Since the successful Siege of Port Arthur, during the Russo-Japanese War heavy howitzer development had taken high priority. The Imperial Japanese Army's Armstrong designed 28 cm howitzer L/10 had been instrumental in destroying Port Arthur's defenses and sinking the fleet anchored in its harbor. This resulted in the development of several siege guns, which could be also be used as siege and coastal defense guns. The first was the Type 45 24 cm Howitzer which weighed 38 t and required a crew of 50 men two days to set up. The second was the Type 7 30 cm howitzer which was introduced in 1918. The short barreled version weighed 59 t while the long barreled version weighed 97 t. Although both were powerful weapons their weight was considered excessive and this negatively affected their mobility. Although satisfied with both designs two new guns were ordered during 1936, the Type 96 15 cm howitzer and the Type 96 24 cm howitzer. Both were lighter and more mobile than their predecessors but while the Type 96 15 cm was successful the Type 96 24 cm was a failure due to excessive shot dispersion and inconsistent range which were never resolved. Therefore only eight Type 96 24 cm howitzers were built. For transport, the Type 96 24 cm howitzer, could be broken down into four loads and towed by tractors. Once onsite, a turntable was assembled and firmly anchored to the ground.
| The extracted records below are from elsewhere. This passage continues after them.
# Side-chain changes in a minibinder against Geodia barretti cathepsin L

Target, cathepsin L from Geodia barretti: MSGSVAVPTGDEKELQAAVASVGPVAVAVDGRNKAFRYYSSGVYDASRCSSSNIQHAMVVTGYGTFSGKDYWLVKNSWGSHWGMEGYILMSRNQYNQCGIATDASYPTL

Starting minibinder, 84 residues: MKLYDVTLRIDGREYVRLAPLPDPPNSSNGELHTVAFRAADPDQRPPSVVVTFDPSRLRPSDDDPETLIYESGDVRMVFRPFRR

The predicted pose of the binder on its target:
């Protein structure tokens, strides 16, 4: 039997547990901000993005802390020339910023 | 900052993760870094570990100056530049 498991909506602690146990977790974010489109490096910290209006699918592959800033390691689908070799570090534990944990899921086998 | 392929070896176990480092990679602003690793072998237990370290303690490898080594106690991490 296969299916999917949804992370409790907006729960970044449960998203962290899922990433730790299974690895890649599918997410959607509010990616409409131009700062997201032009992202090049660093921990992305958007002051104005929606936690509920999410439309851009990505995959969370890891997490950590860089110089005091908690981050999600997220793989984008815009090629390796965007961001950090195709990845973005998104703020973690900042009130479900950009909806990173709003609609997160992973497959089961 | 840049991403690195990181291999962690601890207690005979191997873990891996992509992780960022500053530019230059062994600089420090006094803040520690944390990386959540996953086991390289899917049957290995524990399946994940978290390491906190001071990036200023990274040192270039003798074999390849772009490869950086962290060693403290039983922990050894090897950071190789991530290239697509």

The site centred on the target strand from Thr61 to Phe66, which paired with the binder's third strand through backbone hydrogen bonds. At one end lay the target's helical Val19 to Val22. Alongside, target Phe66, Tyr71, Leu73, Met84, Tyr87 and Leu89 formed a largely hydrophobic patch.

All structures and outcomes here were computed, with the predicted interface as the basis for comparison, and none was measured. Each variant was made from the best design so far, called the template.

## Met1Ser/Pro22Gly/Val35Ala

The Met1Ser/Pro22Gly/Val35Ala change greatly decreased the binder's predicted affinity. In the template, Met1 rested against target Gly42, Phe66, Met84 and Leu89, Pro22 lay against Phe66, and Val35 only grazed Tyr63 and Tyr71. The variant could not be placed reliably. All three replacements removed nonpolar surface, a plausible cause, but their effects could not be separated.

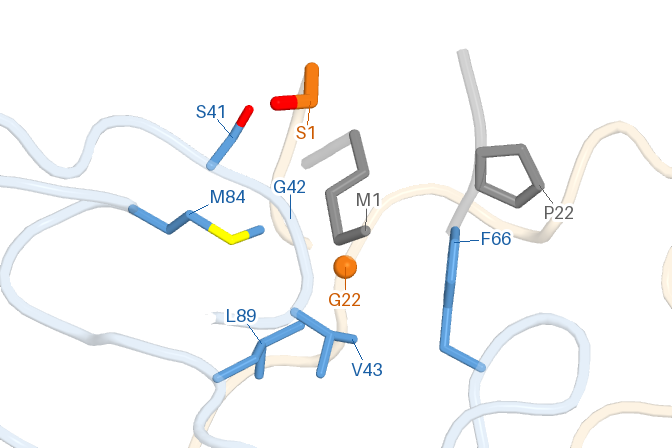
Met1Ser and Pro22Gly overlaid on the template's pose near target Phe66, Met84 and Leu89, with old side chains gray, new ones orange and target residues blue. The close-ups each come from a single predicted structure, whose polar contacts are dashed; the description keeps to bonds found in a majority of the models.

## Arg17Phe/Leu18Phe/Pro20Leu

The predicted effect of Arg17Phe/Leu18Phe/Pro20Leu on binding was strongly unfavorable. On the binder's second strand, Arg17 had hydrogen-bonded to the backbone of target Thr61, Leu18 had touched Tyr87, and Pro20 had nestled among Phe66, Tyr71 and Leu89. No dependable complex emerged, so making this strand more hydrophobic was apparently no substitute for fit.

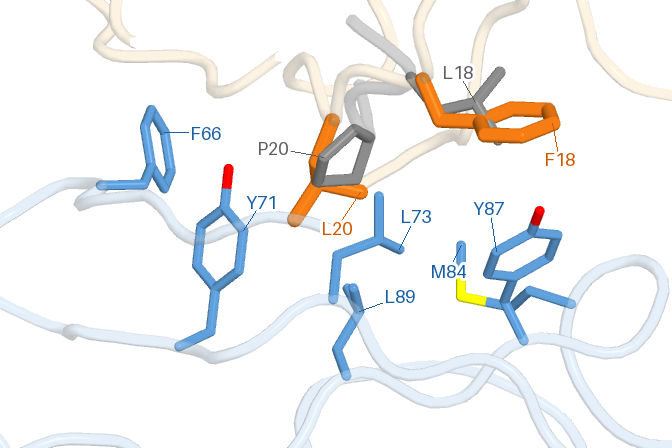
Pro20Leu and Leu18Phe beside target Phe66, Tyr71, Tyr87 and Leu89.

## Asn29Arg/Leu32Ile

The gun was then mounted on the turntable and had 120° of traverse and +65° of elevation.

=== Pacific War ===
The Type 96 first saw action during the Philippines Campaign in 1942, when the US-Philippine forces withdrew to the Bataan Peninsula. The first Japanese attacks failed due to stiff Allied resistance so the Commander-in-Chief of the 14th Army, Lieutenant-General Masaharu Homma brought up heavy artillery units to prepare for renewed attacks. Among the 300 guns deployed were two Type 96 howitzers of the 2nd Independent Heavy Artillery Company. On April 3, 1942 the Japanese guns opened fire at 9AM and continued until 2PM. In the six-hour bombardment, 80 rounds were fired by the 2nd Independent Heavy Artillery Company. On May 4, 1942, the Japanese began bombarding the island fortress of Corregidor. During the course of the bombardment Type 96 and Type 45 24 cm howitzers fired a total of 2,915 rounds. Corregidor eventually fell on May 6, 1942.

=== Japanese-Soviet War ===
In 1945, Type 96 howitzers were moved to Manchuria Kotō Fortress to strengthen the Japanese defense in preparation for a Soviet attack. The Japanese army had built eight fortresses along the border with the Soviet Union, of which the Kotō fortress on the Ussuri River was the strongest. Large-scale fortifications, similar to the Maginot Line, were guarded by the 4th Border Guard Unit. The 1400-strong crew had two batteries of field guns and howitzers, the Type 90 240 mm railway gun, and the Experimental 41-cm Howitzer. When the Red Army attacked the Japanese positions around Kotō fortress in Operation August Storm in August 1945, the crew was annihilated.